**Work required**
Check each line below for the word "GlcG", and copy those that have it.

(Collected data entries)
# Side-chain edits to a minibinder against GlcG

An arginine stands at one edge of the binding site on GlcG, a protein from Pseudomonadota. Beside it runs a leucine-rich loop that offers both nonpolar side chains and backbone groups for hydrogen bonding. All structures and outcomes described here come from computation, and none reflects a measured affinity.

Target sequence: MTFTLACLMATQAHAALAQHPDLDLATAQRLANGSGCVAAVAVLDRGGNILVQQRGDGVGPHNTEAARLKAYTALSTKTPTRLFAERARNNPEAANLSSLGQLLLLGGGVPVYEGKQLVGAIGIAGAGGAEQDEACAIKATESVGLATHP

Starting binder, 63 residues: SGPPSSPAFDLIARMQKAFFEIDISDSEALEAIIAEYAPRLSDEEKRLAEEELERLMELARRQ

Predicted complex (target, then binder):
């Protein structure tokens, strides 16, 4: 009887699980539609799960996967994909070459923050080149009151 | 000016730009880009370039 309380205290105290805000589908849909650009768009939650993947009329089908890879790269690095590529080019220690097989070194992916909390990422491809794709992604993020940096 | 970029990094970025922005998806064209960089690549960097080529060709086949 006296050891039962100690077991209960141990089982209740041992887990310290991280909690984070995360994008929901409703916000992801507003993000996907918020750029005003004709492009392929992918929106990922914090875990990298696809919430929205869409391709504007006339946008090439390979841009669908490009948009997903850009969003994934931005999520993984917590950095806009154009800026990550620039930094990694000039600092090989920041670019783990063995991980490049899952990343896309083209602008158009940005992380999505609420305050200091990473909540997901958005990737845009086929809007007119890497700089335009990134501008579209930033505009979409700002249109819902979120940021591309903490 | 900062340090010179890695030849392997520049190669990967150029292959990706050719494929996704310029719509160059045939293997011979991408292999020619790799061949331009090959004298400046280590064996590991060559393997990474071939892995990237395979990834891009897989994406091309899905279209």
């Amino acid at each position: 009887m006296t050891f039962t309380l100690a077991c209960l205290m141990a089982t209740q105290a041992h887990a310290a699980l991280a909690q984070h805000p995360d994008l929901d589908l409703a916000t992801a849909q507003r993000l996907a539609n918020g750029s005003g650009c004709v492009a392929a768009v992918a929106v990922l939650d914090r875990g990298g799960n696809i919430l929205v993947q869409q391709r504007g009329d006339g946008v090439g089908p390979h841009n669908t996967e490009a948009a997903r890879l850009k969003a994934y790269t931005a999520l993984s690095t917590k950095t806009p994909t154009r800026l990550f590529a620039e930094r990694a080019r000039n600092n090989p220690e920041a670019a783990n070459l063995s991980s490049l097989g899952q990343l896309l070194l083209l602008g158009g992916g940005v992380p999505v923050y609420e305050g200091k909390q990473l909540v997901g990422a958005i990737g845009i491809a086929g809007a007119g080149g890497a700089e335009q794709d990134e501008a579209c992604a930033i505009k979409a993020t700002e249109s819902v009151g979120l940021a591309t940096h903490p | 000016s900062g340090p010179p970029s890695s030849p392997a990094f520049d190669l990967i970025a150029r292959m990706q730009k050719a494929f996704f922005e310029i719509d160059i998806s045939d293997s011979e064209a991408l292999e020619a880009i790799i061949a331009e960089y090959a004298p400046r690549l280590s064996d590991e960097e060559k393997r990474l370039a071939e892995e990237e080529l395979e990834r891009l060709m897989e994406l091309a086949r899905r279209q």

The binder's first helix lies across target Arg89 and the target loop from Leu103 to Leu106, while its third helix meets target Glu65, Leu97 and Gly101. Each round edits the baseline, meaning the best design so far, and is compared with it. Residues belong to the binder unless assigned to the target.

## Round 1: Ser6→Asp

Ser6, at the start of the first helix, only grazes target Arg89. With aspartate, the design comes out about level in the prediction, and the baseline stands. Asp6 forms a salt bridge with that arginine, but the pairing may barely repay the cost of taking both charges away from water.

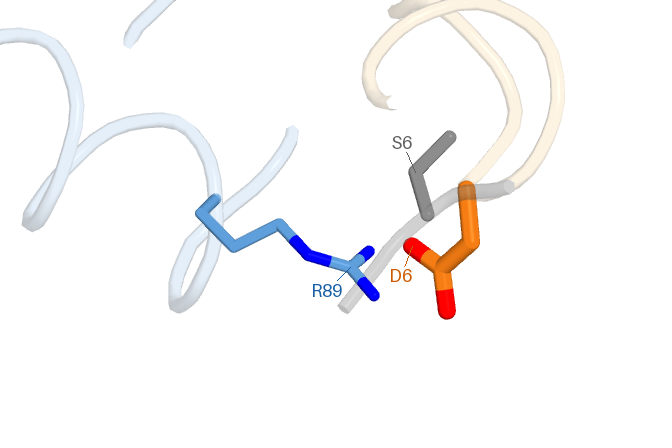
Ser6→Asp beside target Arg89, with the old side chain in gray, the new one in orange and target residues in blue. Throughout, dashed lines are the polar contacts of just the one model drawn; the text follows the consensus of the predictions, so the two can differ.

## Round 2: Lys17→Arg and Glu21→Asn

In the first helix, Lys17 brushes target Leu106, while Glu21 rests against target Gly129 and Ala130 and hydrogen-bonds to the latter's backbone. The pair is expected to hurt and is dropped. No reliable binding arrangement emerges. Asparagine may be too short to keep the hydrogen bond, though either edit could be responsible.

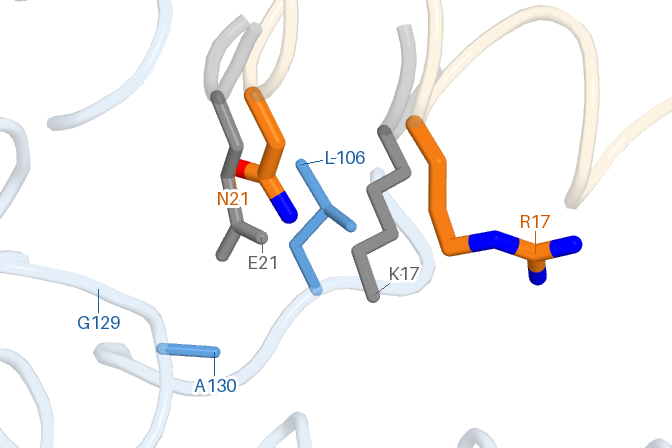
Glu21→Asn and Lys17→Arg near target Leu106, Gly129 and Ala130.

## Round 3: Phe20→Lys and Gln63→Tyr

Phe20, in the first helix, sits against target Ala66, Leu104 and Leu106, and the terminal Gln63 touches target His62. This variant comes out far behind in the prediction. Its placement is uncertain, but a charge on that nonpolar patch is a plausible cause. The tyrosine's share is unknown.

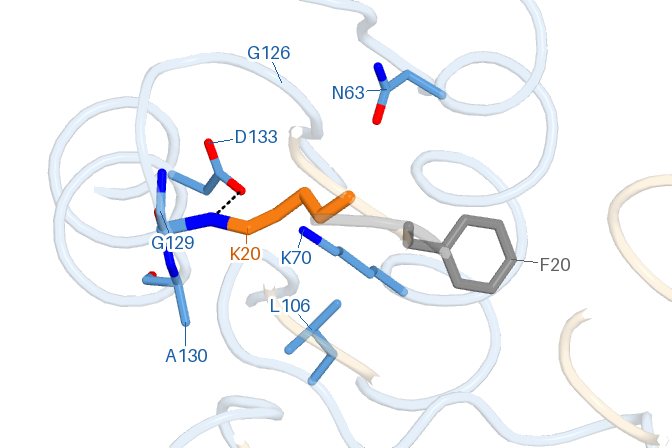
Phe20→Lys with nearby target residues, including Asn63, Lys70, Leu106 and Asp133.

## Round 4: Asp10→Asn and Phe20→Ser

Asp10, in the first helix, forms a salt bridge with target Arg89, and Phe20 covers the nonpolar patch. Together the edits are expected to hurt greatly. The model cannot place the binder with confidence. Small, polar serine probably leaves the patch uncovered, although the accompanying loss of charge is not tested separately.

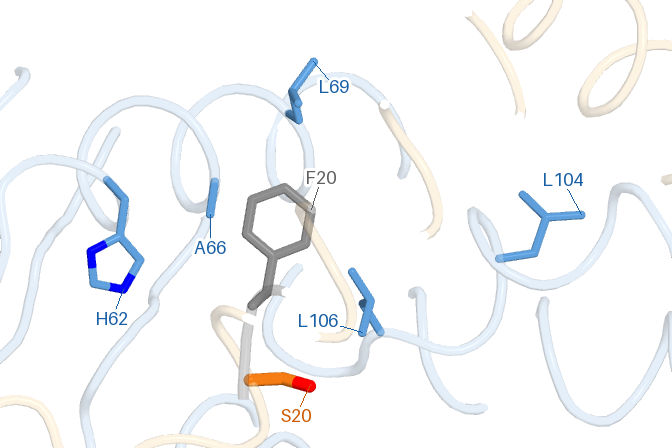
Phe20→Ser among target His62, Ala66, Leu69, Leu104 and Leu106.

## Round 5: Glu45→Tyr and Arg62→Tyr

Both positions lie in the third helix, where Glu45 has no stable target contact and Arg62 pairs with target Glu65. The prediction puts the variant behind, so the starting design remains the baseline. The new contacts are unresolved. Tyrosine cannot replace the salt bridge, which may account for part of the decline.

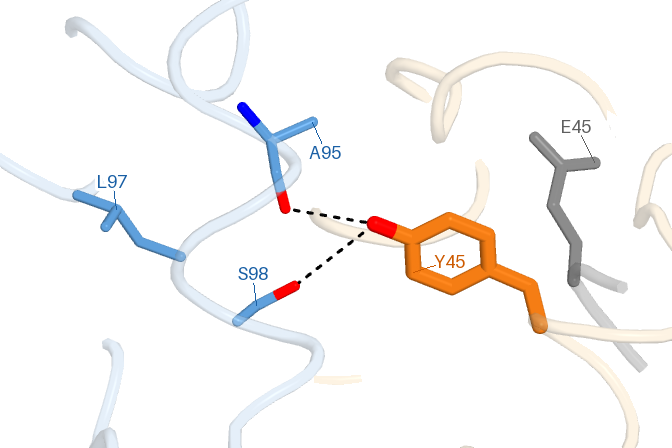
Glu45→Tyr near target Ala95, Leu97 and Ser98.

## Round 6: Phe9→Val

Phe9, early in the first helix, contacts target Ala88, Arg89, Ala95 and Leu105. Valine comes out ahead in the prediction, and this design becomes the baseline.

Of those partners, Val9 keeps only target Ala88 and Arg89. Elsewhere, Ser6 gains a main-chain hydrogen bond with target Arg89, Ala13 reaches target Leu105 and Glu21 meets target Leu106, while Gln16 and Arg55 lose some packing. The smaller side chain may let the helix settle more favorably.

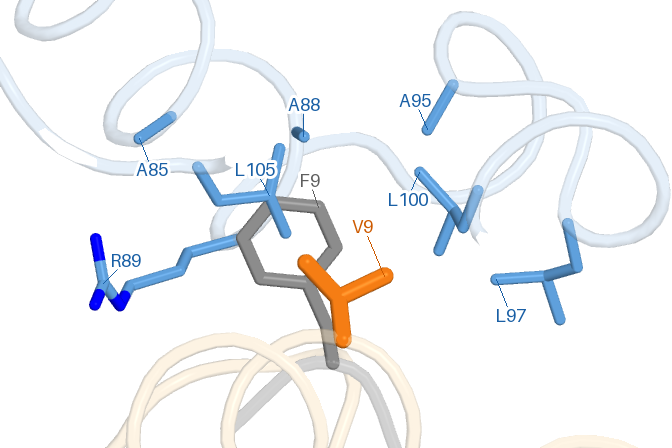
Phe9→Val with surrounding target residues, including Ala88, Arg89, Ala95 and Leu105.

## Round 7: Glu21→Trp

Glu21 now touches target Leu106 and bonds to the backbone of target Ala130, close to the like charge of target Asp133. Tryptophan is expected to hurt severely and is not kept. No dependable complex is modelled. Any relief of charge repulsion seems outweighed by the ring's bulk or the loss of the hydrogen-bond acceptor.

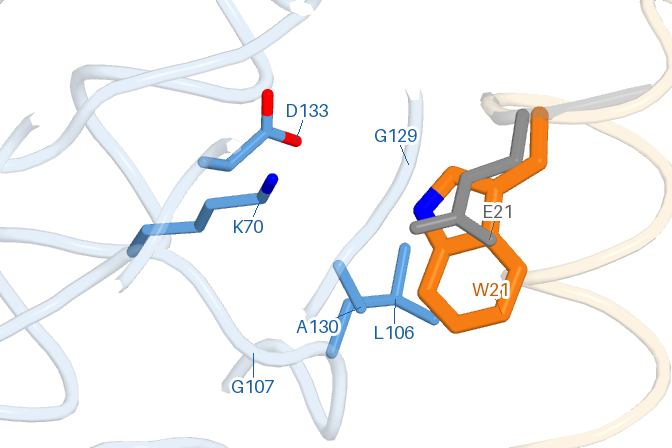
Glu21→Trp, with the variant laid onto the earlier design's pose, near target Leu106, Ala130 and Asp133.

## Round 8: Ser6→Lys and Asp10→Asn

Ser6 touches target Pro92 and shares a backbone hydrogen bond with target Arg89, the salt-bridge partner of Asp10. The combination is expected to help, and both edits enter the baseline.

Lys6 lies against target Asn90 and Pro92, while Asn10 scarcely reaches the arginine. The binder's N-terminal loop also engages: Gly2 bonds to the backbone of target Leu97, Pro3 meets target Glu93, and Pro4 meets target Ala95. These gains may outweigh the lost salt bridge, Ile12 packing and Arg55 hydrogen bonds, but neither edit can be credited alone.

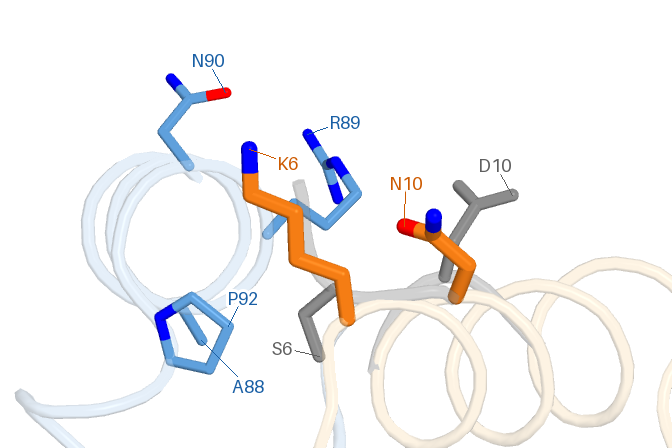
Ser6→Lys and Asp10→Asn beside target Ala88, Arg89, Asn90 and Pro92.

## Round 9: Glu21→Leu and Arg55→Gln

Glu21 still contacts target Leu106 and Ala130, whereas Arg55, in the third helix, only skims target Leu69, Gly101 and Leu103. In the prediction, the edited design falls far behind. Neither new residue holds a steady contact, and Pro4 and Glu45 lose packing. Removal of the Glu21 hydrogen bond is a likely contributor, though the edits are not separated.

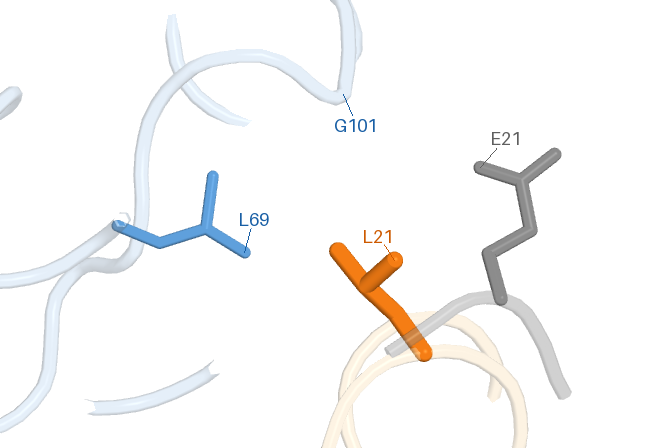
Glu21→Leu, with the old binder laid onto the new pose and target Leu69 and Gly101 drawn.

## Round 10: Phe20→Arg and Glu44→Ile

**Exercise response**
# Side-chain edits to a minibinder against GlcG
An arginine stands at one edge of the binding site on GlcG, a protein from Pseudomonadota. Beside it runs a leucine-rich loop that offers both nonpolar side chains and backbone groups for hydrogen bonding. All structures and outcomes described here come from computation, and none reflects a measured affinity.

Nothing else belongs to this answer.